One of the main advantages of our techniques is that it is able to operate at salt concentrations as high as 138 mM NaCl or even 800 mM NaCl, as opposed to other techniques such as the use of bionanoFETs where they are limited to salt concentrations as low as 2 μM,29 which makes them unable to operate in physiologically relevant samples. This opens the door to the possibility of direct detection of biomarkers in clinical samples such as blood or serum.
We describe here a method for electrically detecting target protein biomarkers without the need for labeling and bulky readout instruments. We have achieved a detection limit comparable to sandwich ELISA, which tends to achieve detection limits above 10 pM.34 Electrical detection is much more inexpensive and can be easily multiplexed and integrated into a portable device useful for analyzing a wide panel of markers. Electrical detection also eliminates the need for fluorescent labeling which lowers the costs of the reagents.
While we demonstrated the detection of anti-hCG, we emphasize that this assay is applicable to all protein biomarkers. Our technique has the advantage of real-time, electrical detection and quantification of target biomarkers. By fabricating multiple channels onto a single chip and immobilizing different antibodies in each of the channels, this technique can be used for multiplex sensitive high throughput analysis for probing a complex mixture, which is of utmost necessity for point-of-care and early stage diagnosis.
Our technique addresses the clinical need for developing an inexpensive platform for analyzing a wide panel of biomarkers necessary for early disease diagnosis.
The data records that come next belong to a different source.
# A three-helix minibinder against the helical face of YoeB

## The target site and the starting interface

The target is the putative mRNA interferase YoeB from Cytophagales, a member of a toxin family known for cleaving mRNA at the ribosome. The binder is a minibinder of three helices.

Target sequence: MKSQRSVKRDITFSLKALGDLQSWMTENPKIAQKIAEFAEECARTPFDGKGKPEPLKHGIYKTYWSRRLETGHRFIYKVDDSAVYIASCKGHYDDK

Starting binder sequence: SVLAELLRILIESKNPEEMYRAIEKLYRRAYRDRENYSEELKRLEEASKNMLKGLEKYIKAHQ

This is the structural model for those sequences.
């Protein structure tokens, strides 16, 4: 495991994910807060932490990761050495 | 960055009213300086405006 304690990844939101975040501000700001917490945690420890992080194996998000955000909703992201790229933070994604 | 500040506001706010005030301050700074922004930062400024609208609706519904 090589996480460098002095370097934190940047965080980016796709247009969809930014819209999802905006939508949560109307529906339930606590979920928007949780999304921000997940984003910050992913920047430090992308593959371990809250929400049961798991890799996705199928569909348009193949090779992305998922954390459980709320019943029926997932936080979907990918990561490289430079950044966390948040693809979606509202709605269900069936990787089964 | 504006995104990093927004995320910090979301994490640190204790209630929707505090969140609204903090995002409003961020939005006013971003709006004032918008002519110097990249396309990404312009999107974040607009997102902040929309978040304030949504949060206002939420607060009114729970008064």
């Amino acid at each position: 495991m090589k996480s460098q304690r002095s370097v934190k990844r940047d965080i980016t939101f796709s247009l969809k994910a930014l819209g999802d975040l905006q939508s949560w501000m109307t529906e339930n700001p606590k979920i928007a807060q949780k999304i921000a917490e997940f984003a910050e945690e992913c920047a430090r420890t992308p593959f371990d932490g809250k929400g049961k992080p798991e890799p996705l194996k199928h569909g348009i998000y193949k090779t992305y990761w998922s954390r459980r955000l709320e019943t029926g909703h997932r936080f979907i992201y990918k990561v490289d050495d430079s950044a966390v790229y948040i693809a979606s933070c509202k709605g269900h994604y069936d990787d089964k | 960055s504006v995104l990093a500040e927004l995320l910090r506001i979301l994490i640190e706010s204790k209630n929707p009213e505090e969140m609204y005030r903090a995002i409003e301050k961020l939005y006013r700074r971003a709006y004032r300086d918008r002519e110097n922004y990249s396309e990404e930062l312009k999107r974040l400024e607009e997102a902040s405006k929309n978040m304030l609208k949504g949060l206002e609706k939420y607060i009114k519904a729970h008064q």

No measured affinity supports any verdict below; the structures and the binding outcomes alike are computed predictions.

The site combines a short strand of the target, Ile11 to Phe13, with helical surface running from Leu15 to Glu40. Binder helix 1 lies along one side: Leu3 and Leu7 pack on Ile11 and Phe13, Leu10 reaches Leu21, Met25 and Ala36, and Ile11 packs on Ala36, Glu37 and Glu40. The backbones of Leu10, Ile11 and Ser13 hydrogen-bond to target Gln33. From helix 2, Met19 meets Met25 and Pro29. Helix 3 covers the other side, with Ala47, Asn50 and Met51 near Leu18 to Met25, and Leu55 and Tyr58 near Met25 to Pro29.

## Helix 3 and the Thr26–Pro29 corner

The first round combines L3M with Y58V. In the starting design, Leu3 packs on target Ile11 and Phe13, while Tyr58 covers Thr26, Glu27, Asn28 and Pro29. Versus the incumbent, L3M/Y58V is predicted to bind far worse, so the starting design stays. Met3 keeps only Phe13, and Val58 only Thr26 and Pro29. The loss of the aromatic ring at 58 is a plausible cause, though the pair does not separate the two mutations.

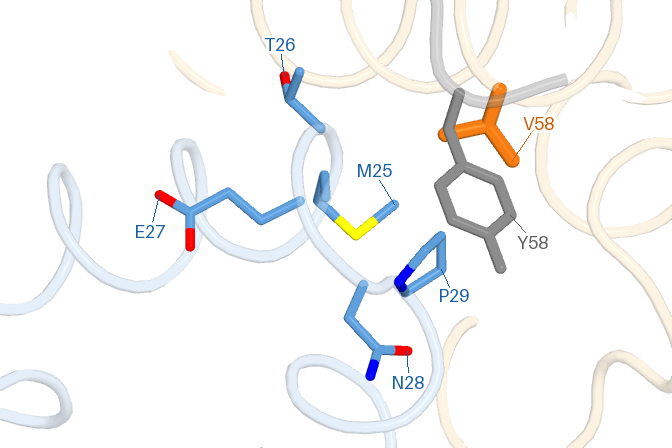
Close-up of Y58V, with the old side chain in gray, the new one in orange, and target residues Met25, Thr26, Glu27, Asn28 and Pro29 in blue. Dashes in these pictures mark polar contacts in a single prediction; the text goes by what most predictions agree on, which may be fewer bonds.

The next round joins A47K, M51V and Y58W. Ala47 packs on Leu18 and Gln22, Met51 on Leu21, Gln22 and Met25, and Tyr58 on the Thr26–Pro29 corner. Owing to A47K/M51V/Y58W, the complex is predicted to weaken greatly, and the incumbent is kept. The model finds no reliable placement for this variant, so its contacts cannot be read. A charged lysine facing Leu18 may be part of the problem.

In this paper we present a device using a functionalized micro-channel with integrated electrodes which can be used for multianalyte detection and quantification. We have demonstrated the detection of a target biomarker with a detection limit of 1 ng ml−1 and a dynamic range of three orders of magnitude, and the ability to operate at high salt concentrations. We have described the design, fabrication, and the electronic apparatus employed for testing our sensors in detail. Given that our technology has the ability to be multiplexed, we envision that this technique opens many new doors in the development of high throughput devices used in the clinical setting.
This research was supported by National Institutes of Health Grant P01 HG000205. The authors would like to thank Jessica Melin and the Stanford Microfluidics Foundry for their invaluable help in fabrication of the devices used in this study.